→ Data for this exercise

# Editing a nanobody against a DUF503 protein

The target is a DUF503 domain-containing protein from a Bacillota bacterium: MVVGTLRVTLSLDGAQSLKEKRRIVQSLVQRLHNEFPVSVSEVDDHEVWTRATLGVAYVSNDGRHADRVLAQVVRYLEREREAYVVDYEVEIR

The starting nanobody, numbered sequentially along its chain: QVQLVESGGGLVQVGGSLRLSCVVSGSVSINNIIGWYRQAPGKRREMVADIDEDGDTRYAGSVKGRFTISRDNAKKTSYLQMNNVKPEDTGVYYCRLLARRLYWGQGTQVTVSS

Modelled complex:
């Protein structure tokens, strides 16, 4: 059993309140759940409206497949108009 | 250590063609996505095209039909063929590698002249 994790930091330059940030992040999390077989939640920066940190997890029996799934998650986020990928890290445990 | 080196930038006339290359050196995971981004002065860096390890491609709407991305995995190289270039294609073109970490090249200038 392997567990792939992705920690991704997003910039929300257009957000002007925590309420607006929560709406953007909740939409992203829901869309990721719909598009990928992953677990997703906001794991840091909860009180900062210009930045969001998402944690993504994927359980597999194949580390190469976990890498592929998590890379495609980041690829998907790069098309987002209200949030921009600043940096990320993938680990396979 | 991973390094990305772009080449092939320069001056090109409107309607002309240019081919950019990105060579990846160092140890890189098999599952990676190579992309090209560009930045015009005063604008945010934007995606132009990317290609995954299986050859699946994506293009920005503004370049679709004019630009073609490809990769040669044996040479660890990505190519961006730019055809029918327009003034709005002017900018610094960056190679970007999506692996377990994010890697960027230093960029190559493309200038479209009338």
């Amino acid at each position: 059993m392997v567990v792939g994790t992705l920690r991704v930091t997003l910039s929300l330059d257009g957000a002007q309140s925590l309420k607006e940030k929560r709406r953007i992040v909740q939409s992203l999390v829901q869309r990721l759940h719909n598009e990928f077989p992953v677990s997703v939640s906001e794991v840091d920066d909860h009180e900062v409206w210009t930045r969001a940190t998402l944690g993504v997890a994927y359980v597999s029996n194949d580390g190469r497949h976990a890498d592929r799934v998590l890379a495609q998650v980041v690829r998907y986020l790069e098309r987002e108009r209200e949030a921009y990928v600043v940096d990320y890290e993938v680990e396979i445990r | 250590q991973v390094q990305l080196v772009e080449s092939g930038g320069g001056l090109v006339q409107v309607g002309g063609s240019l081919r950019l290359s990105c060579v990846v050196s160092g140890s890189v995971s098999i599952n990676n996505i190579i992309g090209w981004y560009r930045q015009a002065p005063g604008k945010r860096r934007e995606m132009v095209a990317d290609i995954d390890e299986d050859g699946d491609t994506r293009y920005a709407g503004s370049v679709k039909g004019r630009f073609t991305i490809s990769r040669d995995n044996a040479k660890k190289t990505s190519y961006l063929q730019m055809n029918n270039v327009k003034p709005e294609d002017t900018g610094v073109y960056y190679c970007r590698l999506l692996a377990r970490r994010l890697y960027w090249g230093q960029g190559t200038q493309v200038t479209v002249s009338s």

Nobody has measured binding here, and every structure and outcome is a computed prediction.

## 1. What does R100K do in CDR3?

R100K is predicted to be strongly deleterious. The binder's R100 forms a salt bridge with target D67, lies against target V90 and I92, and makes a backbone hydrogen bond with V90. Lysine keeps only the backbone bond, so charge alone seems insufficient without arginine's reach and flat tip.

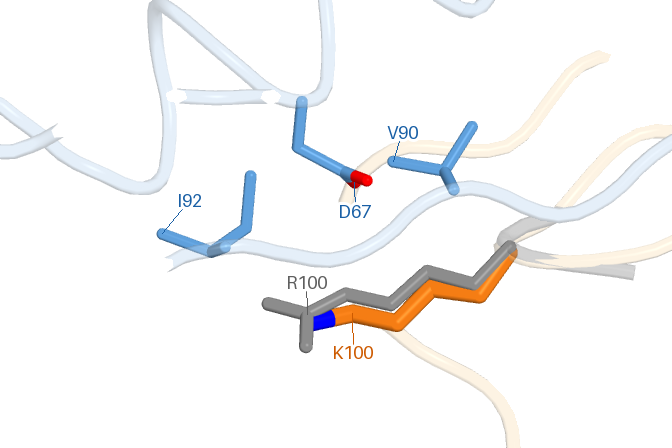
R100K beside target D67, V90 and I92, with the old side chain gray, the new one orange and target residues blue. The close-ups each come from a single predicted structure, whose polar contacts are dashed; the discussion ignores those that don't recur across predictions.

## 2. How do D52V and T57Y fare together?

→ The task
Set the entire listing down again, exact in every line, without any pictures.

→ Solved problem
# Editing a nanobody against a DUF503 protein

The target is a DUF503 domain-containing protein from a Bacillota bacterium: MVVGTLRVTLSLDGAQSLKEKRRIVQSLVQRLHNEFPVSVSEVDDHEVWTRATLGVAYVSNDGRHADRVLAQVVRYLEREREAYVVDYEVEIR

The starting nanobody, numbered sequentially along its chain: QVQLVESGGGLVQVGGSLRLSCVVSGSVSINNIIGWYRQAPGKRREMVADIDEDGDTRYAGSVKGRFTISRDNAKKTSYLQMNNVKPEDTGVYYCRLLARRLYWGQGTQVTVSS

Modelled complex:
């Protein structure tokens, strides 16, 4: 059993309140759940409206497949108009 | 250590063609996505095209039909063929590698002249 994790930091330059940030992040999390077989939640920066940190997890029996799934998650986020990928890290445990 | 080196930038006339290359050196995971981004002065860096390890491609709407991305995995190289270039294609073109970490090249200038 392997567990792939992705920690991704997003910039929300257009957000002007925590309420607006929560709406953007909740939409992203829901869309990721719909598009990928992953677990997703906001794991840091909860009180900062210009930045969001998402944690993504994927359980597999194949580390190469976990890498592929998590890379495609980041690829998907790069098309987002209200949030921009600043940096990320993938680990396979 | 991973390094990305772009080449092939320069001056090109409107309607002309240019081919950019990105060579990846160092140890890189098999599952990676190579992309090209560009930045015009005063604008945010934007995606132009990317290609995954299986050859699946994506293009920005503004370049679709004019630009073609490809990769040669044996040479660890990505190519961006730019055809029918327009003034709005002017900018610094960056190679970007999506692996377990994010890697960027230093960029190559493309200038479209009338």
């Amino acid at each position: 059993m392997v567990v792939g994790t992705l920690r991704v930091t997003l910039s929300l330059d257009g957000a002007q309140s925590l309420k607006e940030k929560r709406r953007i992040v909740q939409s992203l999390v829901q869309r990721l759940h719909n598009e990928f077989p992953v677990s997703v939640s906001e794991v840091d920066d909860h009180e900062v409206w210009t930045r969001a940190t998402l944690g993504v997890a994927y359980v597999s029996n194949d580390g190469r497949h976990a890498d592929r799934v998590l890379a495609q998650v980041v690829r998907y986020l790069e098309r987002e108009r209200e949030a921009y990928v600043v940096d990320y890290e993938v680990e396979i445990r | 250590q991973v390094q990305l080196v772009e080449s092939g930038g320069g001056l090109v006339q409107v309607g002309g063609s240019l081919r950019l290359s990105c060579v990846v050196s160092g140890s890189v995971s098999i599952n990676n996505i190579i992309g090209w981004y560009r930045q015009a002065p005063g604008k945010r860096r934007e995606m132009v095209a990317d290609i995954d390890e299986d050859g699946d491609t994506r293009y920005a709407g503004s370049v679709k039909g004019r630009f073609t991305i490809s990769r040669d995995n044996a040479k660890k190289t990505s190519y961006l063929q730019m055809n029918n270039v327009k003034p709005e294609d002017t900018g610094v073109y960056y190679c970007r590698l999506l692996a377990r970490r994010l890697y960027w090249g230093q960029g190559t200038q493309v200038t479209v002249s009338s």

Nobody has measured binding here, and every structure and outcome is a computed prediction.

## 1. What does R100K do in CDR3?

R100K is predicted to be strongly deleterious. The binder's R100 forms a salt bridge with target D67, lies against target V90 and I92, and makes a backbone hydrogen bond with V90. Lysine keeps only the backbone bond, so charge alone seems insufficient without arginine's reach and flat tip.

R100K beside target D67, V90 and I92, with the old side chain gray, the new one orange and target residues blue. The close-ups each come from a single predicted structure, whose polar contacts are dashed; the discussion ignores those that don't recur across predictions.

## 2. How do D52V and T57Y fare together?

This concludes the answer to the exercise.